> [Problem requirements]:
Out of the material that follows, write out exactly the lines from the line with "E71D shortened a" to the line with "## Mutant 7: R11L", both ends included, and no others.

Start of Input data

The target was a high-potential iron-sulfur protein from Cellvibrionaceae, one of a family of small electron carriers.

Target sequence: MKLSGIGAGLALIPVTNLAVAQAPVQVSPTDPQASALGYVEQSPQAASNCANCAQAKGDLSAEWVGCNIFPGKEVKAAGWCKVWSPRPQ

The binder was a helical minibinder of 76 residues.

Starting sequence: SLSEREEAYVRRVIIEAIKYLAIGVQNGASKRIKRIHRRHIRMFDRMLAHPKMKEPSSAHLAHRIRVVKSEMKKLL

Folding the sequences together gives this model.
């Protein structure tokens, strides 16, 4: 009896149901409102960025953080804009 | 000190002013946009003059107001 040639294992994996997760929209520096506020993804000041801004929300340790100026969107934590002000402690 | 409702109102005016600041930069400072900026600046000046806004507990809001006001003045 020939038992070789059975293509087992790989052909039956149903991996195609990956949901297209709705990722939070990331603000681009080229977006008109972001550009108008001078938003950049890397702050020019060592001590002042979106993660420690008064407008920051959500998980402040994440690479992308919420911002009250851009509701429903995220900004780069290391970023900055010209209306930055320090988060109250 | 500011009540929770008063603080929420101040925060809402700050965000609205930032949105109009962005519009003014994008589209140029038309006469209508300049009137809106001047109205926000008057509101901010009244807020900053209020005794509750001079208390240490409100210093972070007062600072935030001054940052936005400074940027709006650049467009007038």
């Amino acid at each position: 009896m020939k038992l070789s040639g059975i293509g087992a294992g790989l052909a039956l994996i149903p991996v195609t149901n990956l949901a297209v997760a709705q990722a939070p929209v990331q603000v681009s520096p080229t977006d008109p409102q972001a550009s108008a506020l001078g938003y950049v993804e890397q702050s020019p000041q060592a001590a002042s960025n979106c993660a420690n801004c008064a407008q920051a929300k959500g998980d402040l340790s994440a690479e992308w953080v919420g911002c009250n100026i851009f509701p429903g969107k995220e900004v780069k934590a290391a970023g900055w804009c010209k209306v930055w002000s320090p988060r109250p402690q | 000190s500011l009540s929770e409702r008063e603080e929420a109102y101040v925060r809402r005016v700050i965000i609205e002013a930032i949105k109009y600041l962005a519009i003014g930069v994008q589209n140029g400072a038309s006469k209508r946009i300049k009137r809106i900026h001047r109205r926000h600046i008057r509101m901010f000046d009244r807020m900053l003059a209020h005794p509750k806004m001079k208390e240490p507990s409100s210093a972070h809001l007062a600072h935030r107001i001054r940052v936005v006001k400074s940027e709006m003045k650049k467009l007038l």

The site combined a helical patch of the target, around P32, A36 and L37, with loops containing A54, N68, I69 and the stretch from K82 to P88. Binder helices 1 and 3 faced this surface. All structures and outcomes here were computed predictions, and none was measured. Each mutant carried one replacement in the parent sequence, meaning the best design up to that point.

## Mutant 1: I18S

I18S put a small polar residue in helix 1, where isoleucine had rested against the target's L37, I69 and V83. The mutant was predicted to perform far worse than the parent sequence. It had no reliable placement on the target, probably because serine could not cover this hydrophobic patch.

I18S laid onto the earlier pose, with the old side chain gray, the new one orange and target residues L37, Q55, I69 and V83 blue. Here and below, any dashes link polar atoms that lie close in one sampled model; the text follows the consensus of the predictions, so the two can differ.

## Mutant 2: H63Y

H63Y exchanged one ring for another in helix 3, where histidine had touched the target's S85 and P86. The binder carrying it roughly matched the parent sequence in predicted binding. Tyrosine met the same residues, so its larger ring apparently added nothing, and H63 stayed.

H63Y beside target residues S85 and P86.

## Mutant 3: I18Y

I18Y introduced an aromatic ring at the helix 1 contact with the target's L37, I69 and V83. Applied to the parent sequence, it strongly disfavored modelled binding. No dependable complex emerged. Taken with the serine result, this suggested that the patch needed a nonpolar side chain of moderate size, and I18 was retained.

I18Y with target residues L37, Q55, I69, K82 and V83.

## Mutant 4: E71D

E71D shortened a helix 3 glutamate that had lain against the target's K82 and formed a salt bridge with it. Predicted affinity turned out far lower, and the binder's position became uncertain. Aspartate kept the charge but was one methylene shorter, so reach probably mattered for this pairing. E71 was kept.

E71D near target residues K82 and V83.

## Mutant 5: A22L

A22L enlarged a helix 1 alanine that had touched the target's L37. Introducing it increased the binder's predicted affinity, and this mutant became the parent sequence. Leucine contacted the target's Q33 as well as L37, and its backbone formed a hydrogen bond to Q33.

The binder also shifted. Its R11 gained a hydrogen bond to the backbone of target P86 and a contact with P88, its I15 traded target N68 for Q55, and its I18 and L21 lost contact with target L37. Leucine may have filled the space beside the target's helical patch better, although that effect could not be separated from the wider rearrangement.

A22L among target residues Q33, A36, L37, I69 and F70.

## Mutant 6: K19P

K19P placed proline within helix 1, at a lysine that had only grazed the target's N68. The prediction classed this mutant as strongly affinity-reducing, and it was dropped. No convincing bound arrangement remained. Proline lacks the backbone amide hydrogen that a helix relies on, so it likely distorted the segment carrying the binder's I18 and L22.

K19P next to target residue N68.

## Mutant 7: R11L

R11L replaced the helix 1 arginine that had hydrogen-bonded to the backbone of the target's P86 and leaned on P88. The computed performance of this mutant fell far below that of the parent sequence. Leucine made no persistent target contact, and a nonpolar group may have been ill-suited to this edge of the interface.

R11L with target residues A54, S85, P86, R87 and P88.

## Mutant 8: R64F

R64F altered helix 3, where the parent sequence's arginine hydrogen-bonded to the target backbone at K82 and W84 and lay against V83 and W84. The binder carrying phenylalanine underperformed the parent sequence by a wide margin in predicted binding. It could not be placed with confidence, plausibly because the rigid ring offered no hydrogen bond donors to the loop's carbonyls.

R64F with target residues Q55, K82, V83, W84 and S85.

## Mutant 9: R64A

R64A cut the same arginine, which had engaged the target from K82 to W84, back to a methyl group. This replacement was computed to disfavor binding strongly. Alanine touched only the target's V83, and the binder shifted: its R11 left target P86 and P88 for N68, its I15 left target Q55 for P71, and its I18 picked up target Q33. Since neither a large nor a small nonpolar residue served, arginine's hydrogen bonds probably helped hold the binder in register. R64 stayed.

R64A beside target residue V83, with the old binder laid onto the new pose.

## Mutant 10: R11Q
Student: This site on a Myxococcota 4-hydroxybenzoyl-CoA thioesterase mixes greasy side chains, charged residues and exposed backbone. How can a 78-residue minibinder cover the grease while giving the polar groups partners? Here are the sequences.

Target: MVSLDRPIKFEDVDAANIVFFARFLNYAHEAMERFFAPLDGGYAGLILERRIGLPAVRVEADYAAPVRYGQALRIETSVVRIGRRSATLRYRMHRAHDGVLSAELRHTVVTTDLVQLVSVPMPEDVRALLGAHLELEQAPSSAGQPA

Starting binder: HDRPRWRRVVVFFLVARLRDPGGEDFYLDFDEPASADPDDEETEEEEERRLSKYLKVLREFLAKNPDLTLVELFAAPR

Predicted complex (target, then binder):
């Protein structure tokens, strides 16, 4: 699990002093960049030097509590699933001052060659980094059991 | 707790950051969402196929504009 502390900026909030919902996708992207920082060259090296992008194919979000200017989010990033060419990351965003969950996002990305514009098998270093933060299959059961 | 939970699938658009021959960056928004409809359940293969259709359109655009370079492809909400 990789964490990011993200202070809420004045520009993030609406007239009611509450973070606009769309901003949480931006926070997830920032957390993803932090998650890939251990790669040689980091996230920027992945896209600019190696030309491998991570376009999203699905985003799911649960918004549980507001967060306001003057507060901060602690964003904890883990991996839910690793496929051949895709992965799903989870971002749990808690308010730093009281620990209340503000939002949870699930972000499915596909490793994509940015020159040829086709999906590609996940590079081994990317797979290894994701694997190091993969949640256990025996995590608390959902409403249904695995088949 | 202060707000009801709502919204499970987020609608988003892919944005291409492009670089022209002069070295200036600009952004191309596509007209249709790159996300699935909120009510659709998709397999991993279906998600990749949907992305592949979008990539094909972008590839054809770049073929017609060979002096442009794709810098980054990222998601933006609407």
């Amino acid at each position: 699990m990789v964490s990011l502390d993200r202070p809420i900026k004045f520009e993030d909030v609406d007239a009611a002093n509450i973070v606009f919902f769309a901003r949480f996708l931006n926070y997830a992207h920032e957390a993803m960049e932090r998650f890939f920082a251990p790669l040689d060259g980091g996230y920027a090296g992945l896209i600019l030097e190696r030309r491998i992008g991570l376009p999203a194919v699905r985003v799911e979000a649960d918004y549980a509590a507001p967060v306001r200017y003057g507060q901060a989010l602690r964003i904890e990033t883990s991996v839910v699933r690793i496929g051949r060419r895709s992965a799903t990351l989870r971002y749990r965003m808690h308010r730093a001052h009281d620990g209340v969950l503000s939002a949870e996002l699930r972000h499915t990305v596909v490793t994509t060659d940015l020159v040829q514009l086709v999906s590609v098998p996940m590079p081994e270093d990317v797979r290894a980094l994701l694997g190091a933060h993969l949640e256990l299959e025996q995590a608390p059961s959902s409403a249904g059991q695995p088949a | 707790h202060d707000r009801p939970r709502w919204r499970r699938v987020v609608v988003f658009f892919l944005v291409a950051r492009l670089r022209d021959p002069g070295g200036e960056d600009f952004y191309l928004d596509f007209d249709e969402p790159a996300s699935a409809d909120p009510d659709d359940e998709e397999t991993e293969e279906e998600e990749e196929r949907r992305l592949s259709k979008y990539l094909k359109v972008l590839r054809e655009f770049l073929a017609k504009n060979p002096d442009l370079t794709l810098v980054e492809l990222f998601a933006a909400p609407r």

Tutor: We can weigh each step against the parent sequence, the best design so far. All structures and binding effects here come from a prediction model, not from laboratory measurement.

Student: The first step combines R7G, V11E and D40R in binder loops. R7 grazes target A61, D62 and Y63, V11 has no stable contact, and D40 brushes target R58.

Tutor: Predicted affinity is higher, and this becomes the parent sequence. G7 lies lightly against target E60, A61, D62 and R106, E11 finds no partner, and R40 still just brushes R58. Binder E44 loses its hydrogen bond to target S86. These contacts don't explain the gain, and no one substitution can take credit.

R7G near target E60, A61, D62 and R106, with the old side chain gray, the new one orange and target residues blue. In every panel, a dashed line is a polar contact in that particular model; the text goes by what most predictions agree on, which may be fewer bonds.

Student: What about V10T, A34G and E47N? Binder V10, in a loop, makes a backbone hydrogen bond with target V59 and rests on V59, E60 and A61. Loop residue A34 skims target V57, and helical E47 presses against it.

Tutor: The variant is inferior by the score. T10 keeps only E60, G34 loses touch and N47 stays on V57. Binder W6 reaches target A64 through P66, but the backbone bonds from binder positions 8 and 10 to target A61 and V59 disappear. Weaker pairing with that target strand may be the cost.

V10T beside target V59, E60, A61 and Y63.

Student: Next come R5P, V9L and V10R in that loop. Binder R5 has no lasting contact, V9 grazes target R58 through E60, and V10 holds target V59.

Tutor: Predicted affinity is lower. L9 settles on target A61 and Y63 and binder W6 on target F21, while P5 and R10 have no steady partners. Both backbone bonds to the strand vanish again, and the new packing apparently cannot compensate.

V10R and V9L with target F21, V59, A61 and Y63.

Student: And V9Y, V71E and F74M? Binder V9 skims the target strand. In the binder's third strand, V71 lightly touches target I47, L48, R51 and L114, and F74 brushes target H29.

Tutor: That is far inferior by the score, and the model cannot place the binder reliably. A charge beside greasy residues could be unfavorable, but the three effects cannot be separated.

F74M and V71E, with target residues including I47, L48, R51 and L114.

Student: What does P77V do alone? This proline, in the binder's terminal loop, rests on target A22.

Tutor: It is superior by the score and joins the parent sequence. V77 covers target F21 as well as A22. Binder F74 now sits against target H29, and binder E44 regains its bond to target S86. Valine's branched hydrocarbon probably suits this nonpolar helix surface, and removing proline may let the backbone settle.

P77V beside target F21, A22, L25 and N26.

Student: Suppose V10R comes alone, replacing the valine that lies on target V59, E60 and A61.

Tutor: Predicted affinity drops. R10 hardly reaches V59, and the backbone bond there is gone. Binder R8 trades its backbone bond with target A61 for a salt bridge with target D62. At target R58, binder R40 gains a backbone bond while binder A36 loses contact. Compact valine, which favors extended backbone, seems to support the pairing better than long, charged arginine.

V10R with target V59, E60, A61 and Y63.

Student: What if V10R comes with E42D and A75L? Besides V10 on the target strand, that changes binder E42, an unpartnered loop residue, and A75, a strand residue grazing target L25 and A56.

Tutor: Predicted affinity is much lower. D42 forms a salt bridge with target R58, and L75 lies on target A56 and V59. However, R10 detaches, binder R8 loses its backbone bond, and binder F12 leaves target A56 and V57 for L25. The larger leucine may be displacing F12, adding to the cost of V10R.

End of Input data

> [Task answer]:
E71D shortened a helix 3 glutamate that had lain against the target's K82 and formed a salt bridge with it. Predicted affinity turned out far lower, and the binder's position became uncertain. Aspartate kept the charge but was one methylene shorter, so reach probably mattered for this pairing. E71 was kept.

E71D near target residues K82 and V83.

## Mutant 5: A22L

A22L enlarged a helix 1 alanine that had touched the target's L37. Introducing it increased the binder's predicted affinity, and this mutant became the parent sequence. Leucine contacted the target's Q33 as well as L37, and its backbone formed a hydrogen bond to Q33.

The binder also shifted. Its R11 gained a hydrogen bond to the backbone of target P86 and a contact with P88, its I15 traded target N68 for Q55, and its I18 and L21 lost contact with target L37. Leucine may have filled the space beside the target's helical patch better, although that effect could not be separated from the wider rearrangement.

A22L among target residues Q33, A36, L37, I69 and F70.

## Mutant 6: K19P

K19P placed proline within helix 1, at a lysine that had only grazed the target's N68. The prediction classed this mutant as strongly affinity-reducing, and it was dropped. No convincing bound arrangement remained. Proline lacks the backbone amide hydrogen that a helix relies on, so it likely distorted the segment carrying the binder's I18 and L22.

K19P next to target residue N68.

## Mutant 7: R11L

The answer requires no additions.